Habit-building is often a little uncomfortable. New behaviors can take some getting used to. But that’s one of the reasons we build relationships that support us – to cushion that discomfort so that when we are making challenging choices, we can do so in a supported manner.
4. Good communication gets you more of what you want and need.
I often lament that we humans can’t Vulcan mind meld like as they can in the Star Trek universe. In lieu of possessing that skill, good communication goes a long way in creating harmony and joy in your life.
Linguistic precision is gold. Having the clarity and vocabulary to articulate exactly what you intend to communicate is one of the more satisfying things in life.

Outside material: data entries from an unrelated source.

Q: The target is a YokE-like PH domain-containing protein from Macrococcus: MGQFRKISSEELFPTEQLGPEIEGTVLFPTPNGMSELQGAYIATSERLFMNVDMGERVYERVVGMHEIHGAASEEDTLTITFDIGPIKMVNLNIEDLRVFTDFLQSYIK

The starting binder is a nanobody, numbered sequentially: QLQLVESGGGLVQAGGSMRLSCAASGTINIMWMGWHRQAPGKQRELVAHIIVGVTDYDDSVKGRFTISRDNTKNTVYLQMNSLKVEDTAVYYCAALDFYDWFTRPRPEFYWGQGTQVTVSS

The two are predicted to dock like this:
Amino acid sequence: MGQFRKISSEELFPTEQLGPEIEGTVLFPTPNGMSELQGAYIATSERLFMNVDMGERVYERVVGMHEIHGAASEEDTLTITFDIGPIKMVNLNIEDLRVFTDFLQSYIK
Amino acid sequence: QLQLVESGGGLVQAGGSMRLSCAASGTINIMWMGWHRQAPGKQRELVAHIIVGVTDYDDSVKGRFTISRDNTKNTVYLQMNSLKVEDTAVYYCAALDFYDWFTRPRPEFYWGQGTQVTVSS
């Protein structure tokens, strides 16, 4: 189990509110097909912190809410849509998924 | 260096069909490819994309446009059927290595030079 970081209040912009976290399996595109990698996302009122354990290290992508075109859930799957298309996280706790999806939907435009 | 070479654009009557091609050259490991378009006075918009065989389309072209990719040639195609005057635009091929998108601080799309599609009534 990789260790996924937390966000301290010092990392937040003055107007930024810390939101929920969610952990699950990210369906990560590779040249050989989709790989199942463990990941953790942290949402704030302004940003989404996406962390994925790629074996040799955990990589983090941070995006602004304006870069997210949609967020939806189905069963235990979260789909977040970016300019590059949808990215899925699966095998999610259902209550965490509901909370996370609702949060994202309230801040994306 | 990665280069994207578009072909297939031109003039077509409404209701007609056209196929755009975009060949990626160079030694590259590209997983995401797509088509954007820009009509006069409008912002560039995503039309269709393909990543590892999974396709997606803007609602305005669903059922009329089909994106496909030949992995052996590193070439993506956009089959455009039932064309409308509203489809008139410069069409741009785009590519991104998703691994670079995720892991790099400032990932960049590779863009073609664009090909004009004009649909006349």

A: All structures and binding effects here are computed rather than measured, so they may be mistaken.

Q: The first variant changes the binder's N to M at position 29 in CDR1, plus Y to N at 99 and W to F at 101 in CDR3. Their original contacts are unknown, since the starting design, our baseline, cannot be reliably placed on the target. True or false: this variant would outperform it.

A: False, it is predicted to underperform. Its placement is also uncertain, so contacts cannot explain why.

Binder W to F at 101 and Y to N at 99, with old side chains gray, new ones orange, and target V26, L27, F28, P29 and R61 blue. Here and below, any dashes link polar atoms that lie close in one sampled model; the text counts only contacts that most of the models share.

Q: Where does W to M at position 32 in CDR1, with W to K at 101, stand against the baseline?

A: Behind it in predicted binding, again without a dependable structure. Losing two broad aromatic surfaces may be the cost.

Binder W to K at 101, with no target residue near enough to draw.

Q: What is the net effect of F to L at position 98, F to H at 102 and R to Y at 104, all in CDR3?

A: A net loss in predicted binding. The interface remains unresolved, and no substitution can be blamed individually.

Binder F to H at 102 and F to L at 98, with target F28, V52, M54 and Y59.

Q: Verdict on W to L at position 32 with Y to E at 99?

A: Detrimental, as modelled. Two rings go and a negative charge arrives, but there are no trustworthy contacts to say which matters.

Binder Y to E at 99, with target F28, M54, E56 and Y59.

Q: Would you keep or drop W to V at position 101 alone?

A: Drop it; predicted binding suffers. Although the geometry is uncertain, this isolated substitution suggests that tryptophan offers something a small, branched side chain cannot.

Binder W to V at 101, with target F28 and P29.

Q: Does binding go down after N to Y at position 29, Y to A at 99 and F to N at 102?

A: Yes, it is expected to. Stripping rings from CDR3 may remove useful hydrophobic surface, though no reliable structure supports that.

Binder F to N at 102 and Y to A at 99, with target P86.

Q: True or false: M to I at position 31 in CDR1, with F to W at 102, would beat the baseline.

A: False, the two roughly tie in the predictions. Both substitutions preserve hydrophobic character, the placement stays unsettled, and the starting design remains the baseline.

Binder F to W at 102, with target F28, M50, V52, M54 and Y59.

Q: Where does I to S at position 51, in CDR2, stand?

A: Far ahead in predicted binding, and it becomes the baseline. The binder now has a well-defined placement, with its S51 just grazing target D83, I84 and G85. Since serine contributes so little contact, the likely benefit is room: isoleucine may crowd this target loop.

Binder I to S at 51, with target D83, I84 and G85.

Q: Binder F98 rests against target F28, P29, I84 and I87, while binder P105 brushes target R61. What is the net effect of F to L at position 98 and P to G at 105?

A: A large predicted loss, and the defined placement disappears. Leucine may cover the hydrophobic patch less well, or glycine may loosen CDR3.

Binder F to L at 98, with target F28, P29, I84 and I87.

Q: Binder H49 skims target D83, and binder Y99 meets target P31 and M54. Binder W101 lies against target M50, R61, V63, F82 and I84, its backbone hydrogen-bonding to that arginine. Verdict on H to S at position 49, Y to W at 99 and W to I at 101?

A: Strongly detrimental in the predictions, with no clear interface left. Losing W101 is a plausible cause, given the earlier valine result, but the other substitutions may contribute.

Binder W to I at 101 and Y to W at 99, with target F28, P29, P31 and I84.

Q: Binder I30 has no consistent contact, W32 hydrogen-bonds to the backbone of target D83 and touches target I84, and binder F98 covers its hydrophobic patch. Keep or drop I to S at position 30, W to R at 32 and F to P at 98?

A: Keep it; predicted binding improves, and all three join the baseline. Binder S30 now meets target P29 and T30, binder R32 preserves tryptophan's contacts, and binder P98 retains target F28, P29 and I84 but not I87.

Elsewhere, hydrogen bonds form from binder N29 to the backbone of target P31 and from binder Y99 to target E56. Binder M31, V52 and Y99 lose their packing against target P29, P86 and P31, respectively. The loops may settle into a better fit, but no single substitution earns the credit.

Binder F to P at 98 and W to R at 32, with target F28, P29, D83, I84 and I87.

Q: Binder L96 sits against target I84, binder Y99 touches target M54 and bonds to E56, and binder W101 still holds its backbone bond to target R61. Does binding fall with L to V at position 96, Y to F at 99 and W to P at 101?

You can double that satisfaction if that communicative transparency is happening with someone you care about.
As a migraineur, I need my good communication skills on a constant basis. It’s my single most important tool in getting the care I need. Explaining my migraine brain to loved ones and colleagues takes some exactness.

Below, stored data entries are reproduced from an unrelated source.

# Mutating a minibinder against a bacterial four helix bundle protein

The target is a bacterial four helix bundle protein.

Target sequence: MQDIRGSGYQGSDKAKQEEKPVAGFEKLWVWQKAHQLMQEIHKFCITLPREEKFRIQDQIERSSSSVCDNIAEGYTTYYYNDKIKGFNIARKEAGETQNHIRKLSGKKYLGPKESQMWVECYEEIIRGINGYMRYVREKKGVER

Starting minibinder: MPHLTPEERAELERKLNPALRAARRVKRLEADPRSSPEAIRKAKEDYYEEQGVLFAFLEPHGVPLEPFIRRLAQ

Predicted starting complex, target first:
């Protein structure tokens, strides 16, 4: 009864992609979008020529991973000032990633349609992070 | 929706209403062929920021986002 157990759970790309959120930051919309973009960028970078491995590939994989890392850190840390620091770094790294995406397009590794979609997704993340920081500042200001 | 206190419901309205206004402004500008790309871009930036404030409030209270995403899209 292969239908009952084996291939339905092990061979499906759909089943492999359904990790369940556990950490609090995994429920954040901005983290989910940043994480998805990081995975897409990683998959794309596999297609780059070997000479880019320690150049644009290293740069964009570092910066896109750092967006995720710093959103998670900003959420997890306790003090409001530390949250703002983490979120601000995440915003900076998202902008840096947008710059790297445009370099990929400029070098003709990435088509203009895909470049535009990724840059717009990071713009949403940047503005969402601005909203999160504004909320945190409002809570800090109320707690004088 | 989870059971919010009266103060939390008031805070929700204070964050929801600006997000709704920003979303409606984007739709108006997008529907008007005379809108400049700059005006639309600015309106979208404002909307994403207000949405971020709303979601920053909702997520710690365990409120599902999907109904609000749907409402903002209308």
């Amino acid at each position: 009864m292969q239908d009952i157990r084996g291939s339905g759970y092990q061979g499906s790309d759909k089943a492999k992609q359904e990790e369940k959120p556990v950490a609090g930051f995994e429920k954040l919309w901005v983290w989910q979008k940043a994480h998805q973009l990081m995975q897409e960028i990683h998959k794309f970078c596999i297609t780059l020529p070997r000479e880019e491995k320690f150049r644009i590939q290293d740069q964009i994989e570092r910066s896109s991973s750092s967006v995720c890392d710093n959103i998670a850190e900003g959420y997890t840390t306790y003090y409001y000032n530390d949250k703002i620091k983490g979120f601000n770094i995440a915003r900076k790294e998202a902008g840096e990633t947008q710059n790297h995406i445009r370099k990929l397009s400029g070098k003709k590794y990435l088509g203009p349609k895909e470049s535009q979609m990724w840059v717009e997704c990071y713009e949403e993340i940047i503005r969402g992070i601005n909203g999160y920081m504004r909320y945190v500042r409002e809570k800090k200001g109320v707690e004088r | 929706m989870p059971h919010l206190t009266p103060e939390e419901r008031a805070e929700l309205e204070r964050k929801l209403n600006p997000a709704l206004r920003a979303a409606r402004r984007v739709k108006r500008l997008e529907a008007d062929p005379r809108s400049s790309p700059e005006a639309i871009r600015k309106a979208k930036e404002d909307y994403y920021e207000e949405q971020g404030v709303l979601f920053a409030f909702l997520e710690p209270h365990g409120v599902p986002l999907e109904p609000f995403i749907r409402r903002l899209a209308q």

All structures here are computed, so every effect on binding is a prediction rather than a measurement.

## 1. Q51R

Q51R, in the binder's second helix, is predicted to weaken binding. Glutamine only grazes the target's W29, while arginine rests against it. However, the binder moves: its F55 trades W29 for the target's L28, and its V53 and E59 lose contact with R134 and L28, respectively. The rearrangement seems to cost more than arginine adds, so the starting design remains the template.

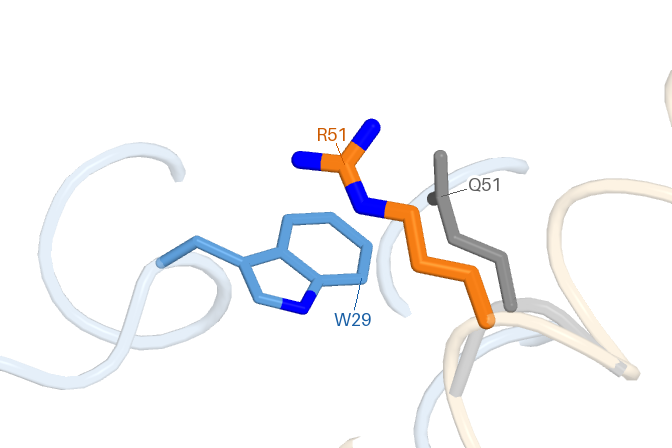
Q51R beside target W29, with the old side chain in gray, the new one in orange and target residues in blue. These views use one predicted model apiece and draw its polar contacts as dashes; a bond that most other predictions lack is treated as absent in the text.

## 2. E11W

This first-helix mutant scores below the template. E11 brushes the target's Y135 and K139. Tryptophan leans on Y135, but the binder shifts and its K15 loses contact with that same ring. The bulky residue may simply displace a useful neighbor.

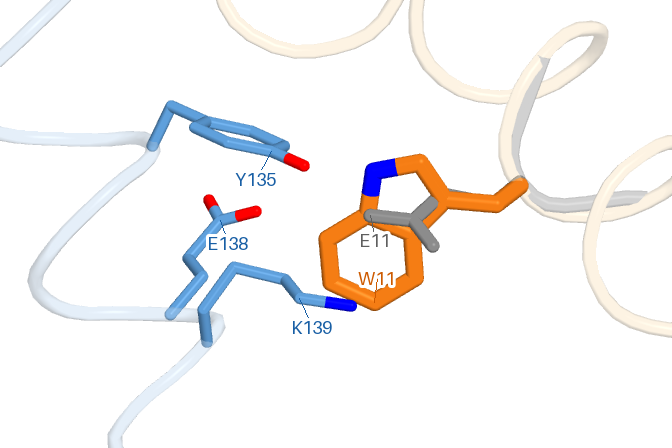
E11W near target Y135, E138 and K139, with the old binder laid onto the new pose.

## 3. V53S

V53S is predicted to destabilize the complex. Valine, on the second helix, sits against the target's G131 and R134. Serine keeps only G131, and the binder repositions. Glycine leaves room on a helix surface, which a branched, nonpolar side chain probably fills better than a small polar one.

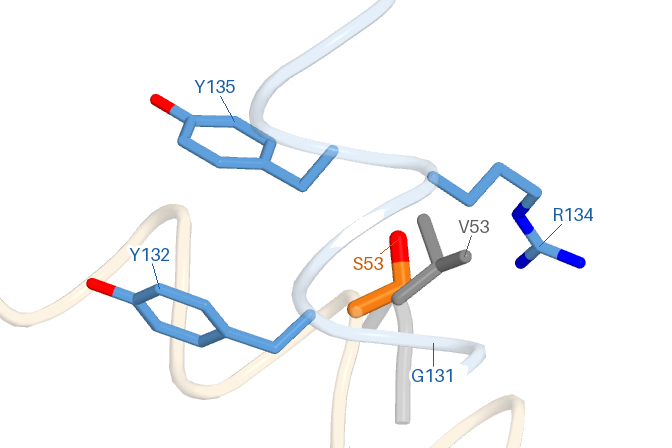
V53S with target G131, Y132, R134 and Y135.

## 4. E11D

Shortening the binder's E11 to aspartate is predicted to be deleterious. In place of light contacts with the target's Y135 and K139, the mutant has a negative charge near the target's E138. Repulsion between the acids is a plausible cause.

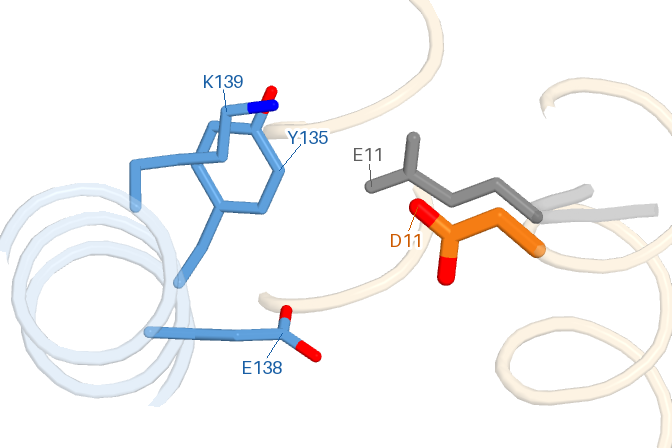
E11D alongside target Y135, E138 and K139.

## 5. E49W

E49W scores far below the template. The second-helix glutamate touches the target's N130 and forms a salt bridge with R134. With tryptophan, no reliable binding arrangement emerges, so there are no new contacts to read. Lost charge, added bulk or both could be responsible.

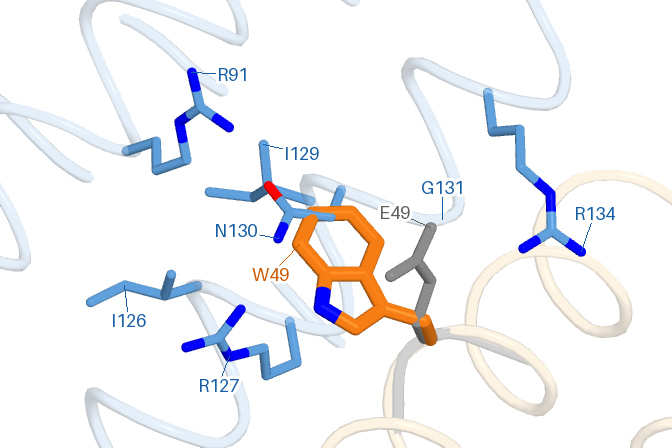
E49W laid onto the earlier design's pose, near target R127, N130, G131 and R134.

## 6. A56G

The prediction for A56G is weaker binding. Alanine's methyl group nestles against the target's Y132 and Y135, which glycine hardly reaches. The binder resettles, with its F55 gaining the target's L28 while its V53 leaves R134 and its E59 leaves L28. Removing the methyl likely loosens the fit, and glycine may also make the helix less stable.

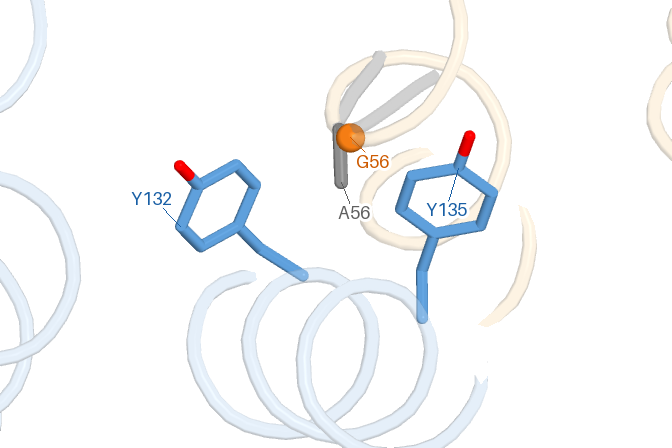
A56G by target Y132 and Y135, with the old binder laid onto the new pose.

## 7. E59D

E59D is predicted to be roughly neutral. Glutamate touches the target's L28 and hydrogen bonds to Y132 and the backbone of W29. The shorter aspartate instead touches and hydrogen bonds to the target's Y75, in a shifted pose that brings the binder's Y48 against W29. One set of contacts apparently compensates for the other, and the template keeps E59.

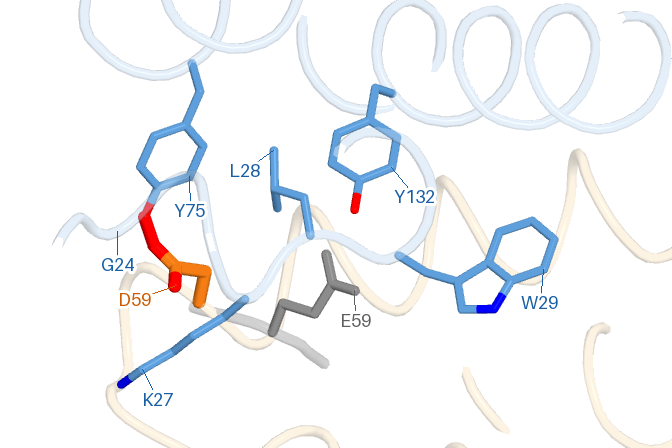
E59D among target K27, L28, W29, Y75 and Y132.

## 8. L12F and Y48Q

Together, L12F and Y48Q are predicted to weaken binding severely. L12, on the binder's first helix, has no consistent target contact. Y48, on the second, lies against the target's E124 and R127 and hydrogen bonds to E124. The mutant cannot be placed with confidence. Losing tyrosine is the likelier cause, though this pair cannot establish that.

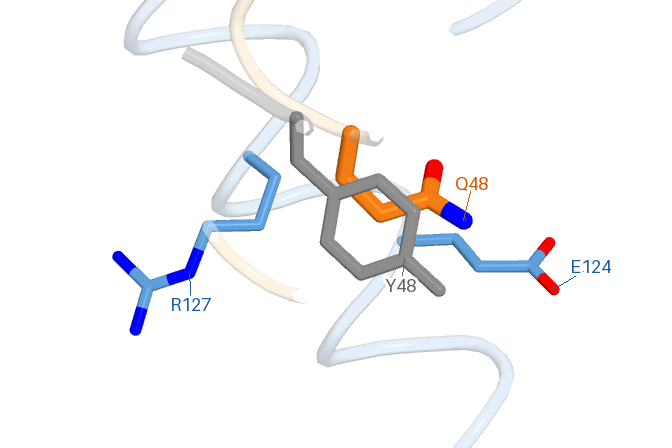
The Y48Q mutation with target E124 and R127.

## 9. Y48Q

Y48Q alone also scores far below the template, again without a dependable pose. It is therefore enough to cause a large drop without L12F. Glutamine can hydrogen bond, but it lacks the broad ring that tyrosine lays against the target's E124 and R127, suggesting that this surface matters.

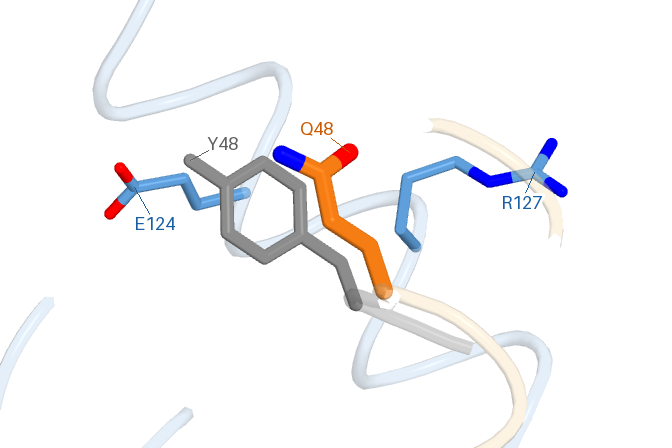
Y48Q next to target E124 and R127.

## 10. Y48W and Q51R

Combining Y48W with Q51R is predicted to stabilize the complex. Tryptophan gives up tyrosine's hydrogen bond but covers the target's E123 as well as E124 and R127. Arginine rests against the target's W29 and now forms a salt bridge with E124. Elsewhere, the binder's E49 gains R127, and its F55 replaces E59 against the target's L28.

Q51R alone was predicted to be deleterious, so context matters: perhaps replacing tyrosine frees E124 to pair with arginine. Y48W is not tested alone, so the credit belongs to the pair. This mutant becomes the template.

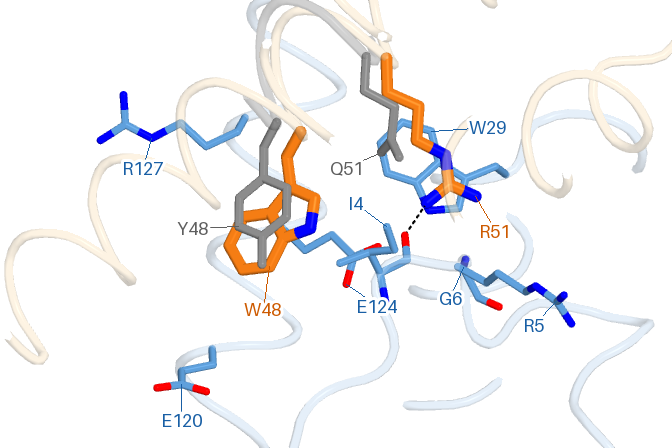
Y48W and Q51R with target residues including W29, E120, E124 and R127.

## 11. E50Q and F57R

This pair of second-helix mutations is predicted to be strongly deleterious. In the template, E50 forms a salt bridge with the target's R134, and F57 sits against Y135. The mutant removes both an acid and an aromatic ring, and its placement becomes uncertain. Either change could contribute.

The topics range from the more basic, “Please don’t wear perfume to my party – it triggers my migraines,” to the more complex, “These are the feelings I’m having about needing so much help this week.”
Having strong communication skills and the language to describe what you want and need sexually is invaluable. It’s an erotic gold mine. Needless to say, it’s something worth investing in and the dividends are never-ending.
I’m particularly grateful for the trainings I’ve done in non-violent communication (NVC) and Danielle LaPorte’s Desire Map. Both have been invaluable companions in helping me articulate my experiences of migraines, sex, and life in general. I recommend these resources wholeheartedly and they feature heavily in my work as an educator.
Having a chronic pain condition is messy. Sex and relationships can be messy too. The only way we can really manage these things with any sort of ease is with a good set of communication skills in our linguistic toolbox.
Rarely do we get any sort of formal education in how to emotionally communicate well, so it’s up to us as adults to seek out that education so we can live our lives more connected, supported, and joyful.